◆ **What you should do**
Print the lines exactly. Start at the first line of the material below, end with the line that contains "M1Q beside target L126 and Y127.", and skip all pictures.

-- Opening Marker --

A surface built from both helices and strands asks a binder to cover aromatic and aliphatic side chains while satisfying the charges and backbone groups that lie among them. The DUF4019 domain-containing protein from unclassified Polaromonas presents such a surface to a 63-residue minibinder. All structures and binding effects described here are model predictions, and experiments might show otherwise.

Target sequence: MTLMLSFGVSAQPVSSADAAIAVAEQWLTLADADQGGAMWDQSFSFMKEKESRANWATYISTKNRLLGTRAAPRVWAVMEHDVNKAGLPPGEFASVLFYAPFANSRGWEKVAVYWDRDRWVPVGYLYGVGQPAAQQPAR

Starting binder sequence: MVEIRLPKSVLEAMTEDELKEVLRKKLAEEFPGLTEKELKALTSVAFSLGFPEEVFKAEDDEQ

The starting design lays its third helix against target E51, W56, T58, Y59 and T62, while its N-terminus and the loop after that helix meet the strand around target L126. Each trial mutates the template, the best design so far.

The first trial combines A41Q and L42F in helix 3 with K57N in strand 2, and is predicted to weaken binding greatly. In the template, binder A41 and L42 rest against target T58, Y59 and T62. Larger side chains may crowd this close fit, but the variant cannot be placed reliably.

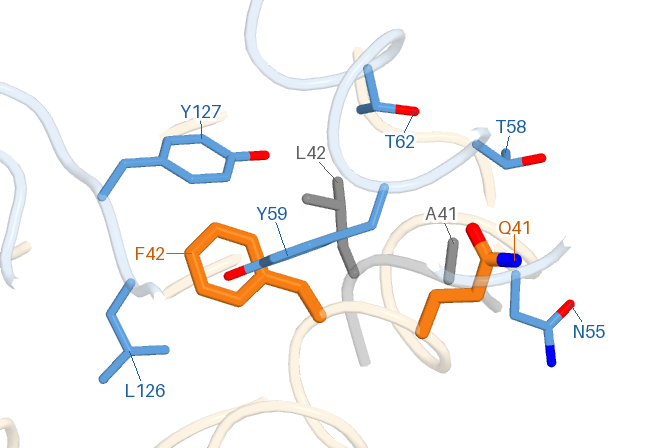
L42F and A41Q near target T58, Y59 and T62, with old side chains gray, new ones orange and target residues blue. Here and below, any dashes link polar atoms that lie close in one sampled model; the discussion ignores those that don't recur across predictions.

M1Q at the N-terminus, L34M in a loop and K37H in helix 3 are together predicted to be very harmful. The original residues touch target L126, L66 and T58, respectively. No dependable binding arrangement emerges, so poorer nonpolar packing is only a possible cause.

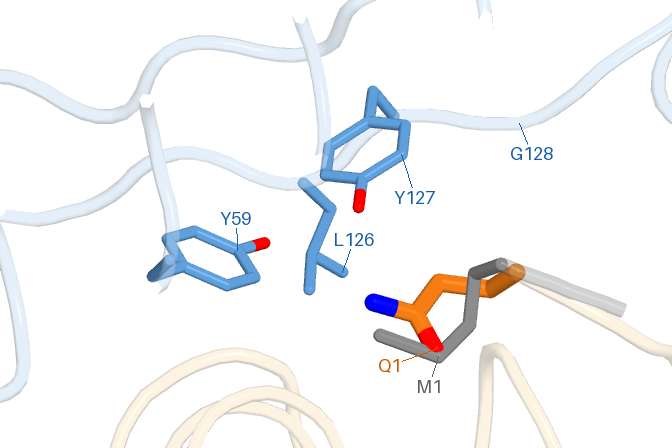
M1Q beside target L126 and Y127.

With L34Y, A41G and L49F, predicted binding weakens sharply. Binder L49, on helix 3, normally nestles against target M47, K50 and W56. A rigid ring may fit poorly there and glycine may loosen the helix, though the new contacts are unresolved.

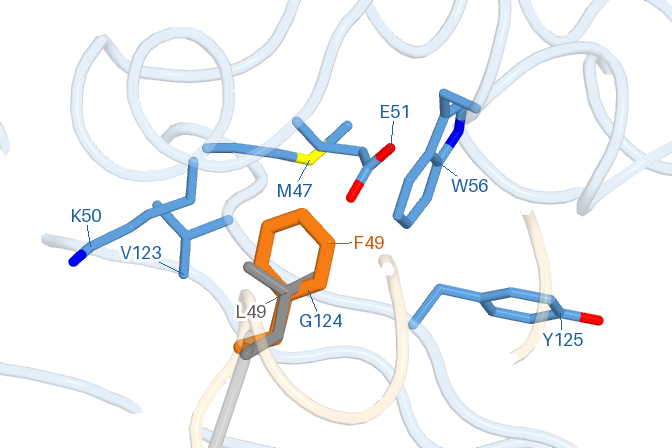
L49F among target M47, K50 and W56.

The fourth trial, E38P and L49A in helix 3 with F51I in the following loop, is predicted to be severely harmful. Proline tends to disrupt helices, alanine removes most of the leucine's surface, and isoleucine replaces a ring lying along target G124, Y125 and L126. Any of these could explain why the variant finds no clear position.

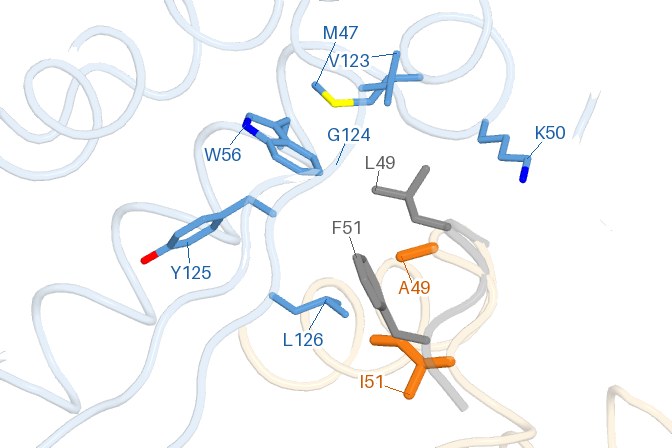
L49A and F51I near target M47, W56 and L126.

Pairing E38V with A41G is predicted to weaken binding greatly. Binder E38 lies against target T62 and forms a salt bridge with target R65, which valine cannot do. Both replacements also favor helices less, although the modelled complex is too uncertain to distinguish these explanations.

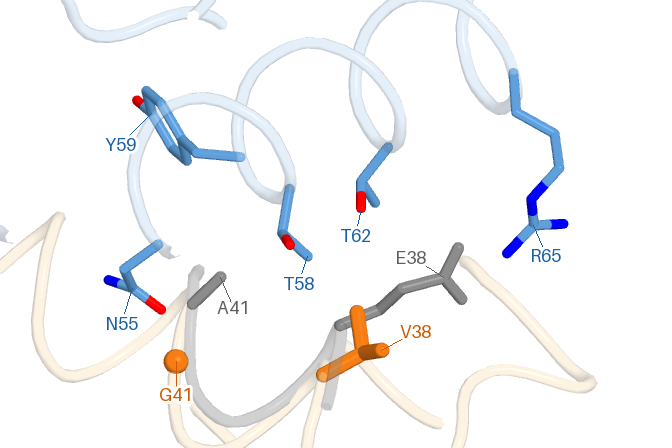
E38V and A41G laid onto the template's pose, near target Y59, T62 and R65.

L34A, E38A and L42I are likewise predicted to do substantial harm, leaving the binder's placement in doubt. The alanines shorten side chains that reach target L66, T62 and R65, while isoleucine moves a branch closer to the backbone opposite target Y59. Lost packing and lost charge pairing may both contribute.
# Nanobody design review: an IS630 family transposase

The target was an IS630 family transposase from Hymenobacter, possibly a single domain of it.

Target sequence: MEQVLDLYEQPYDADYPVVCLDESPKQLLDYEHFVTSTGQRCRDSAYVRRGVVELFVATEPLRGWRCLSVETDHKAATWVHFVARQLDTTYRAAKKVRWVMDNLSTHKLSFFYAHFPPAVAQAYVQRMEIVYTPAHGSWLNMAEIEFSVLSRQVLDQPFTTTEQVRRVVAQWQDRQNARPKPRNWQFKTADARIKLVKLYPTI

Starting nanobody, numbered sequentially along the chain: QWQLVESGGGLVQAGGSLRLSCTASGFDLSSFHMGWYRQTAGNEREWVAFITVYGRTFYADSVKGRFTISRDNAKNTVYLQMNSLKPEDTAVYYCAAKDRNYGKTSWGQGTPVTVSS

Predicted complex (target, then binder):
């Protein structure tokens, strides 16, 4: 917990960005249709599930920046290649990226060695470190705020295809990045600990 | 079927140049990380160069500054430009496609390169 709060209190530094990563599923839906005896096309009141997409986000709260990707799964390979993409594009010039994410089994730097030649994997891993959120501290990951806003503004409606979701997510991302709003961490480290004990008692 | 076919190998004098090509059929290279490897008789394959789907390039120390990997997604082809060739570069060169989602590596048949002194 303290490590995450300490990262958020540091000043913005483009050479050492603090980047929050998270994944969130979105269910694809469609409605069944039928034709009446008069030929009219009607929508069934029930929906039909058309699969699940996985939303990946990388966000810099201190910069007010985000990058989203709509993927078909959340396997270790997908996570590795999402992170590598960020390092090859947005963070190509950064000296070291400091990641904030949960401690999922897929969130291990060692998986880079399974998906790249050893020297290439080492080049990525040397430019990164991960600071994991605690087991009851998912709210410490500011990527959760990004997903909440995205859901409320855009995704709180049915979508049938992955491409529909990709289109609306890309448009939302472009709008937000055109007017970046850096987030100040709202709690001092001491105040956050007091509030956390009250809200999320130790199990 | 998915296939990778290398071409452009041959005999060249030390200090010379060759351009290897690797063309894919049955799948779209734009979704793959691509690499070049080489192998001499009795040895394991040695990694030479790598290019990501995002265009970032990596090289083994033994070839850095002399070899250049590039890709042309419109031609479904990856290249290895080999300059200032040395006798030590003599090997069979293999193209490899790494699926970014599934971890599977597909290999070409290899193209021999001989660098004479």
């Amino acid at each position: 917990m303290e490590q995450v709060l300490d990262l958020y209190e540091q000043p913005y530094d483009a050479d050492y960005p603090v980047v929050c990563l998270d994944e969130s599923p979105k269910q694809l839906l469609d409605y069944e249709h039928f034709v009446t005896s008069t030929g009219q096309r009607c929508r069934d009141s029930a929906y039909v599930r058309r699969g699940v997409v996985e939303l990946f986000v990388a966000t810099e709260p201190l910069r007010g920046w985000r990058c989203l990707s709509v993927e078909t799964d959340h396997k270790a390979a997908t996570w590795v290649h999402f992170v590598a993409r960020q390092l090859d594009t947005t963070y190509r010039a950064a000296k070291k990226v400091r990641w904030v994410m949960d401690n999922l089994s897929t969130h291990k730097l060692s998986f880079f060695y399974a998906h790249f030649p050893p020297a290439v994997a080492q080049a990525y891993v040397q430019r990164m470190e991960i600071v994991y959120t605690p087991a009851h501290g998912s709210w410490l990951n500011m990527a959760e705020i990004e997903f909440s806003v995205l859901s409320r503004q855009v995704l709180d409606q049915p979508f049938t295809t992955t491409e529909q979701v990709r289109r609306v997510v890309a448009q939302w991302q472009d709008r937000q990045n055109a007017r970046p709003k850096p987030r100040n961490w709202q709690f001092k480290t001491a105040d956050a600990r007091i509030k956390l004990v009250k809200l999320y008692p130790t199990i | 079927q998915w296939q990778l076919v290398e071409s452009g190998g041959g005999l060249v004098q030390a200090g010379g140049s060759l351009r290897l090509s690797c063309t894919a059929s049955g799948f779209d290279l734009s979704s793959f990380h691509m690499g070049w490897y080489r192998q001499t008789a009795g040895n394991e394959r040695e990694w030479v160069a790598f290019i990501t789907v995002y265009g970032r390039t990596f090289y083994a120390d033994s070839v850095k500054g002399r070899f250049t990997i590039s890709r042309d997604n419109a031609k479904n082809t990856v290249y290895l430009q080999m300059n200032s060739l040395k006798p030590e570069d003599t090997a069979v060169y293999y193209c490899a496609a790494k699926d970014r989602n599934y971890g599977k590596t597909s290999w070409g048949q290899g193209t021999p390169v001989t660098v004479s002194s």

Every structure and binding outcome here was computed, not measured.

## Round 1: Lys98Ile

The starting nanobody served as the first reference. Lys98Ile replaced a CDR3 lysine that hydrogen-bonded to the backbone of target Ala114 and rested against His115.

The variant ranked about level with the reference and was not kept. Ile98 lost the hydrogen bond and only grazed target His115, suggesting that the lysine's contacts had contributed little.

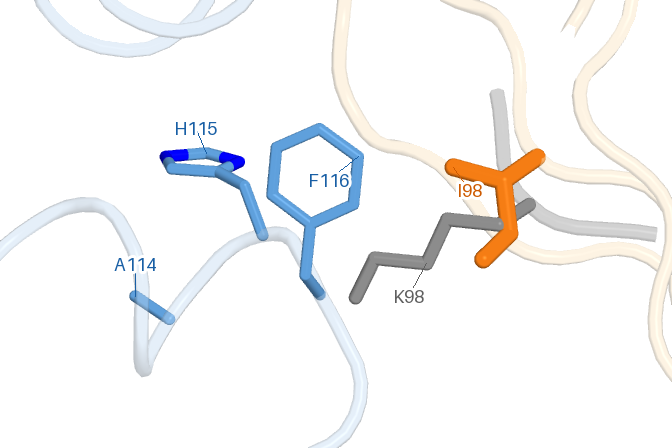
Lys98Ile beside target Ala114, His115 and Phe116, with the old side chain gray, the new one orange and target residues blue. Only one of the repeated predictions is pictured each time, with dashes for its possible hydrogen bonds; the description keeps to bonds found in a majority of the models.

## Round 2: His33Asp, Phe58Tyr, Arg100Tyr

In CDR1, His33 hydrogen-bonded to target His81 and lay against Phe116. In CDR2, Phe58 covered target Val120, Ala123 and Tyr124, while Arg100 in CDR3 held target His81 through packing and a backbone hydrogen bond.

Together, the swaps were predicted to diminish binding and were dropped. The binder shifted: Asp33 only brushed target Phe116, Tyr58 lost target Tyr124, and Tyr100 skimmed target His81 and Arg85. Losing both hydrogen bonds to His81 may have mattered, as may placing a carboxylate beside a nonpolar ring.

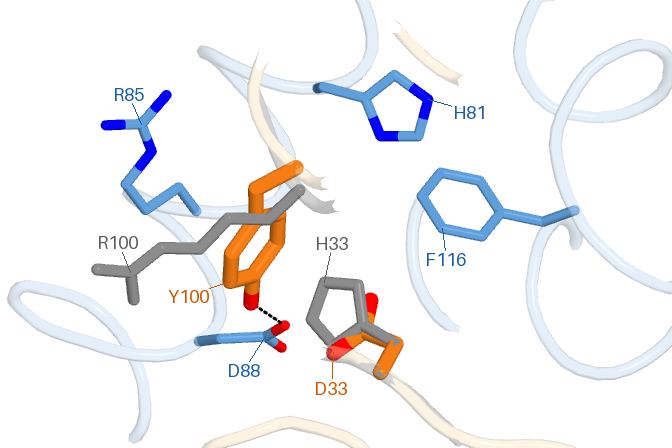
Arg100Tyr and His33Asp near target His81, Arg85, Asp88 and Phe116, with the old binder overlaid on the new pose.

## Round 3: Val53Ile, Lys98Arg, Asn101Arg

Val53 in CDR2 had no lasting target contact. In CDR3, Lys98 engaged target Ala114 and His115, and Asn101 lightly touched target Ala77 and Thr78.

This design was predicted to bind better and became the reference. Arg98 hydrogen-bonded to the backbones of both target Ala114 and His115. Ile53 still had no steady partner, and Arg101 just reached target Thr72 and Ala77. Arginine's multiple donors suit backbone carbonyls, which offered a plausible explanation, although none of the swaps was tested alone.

-- Closing Marker --

◆ **Result of this task**
A surface built from both helices and strands asks a binder to cover aromatic and aliphatic side chains while satisfying the charges and backbone groups that lie among them. The DUF4019 domain-containing protein from unclassified Polaromonas presents such a surface to a 63-residue minibinder. All structures and binding effects described here are model predictions, and experiments might show otherwise.

Target sequence: MTLMLSFGVSAQPVSSADAAIAVAEQWLTLADADQGGAMWDQSFSFMKEKESRANWATYISTKNRLLGTRAAPRVWAVMEHDVNKAGLPPGEFASVLFYAPFANSRGWEKVAVYWDRDRWVPVGYLYGVGQPAAQQPAR

Starting binder sequence: MVEIRLPKSVLEAMTEDELKEVLRKKLAEEFPGLTEKELKALTSVAFSLGFPEEVFKAEDDEQ

The starting design lays its third helix against target E51, W56, T58, Y59 and T62, while its N-terminus and the loop after that helix meet the strand around target L126. Each trial mutates the template, the best design so far.

The first trial combines A41Q and L42F in helix 3 with K57N in strand 2, and is predicted to weaken binding greatly. In the template, binder A41 and L42 rest against target T58, Y59 and T62. Larger side chains may crowd this close fit, but the variant cannot be placed reliably.

L42F and A41Q near target T58, Y59 and T62, with old side chains gray, new ones orange and target residues blue. Here and below, any dashes link polar atoms that lie close in one sampled model; the discussion ignores those that don't recur across predictions.

M1Q at the N-terminus, L34M in a loop and K37H in helix 3 are together predicted to be very harmful. The original residues touch target L126, L66 and T58, respectively. No dependable binding arrangement emerges, so poorer nonpolar packing is only a possible cause.

M1Q beside target L126 and Y127.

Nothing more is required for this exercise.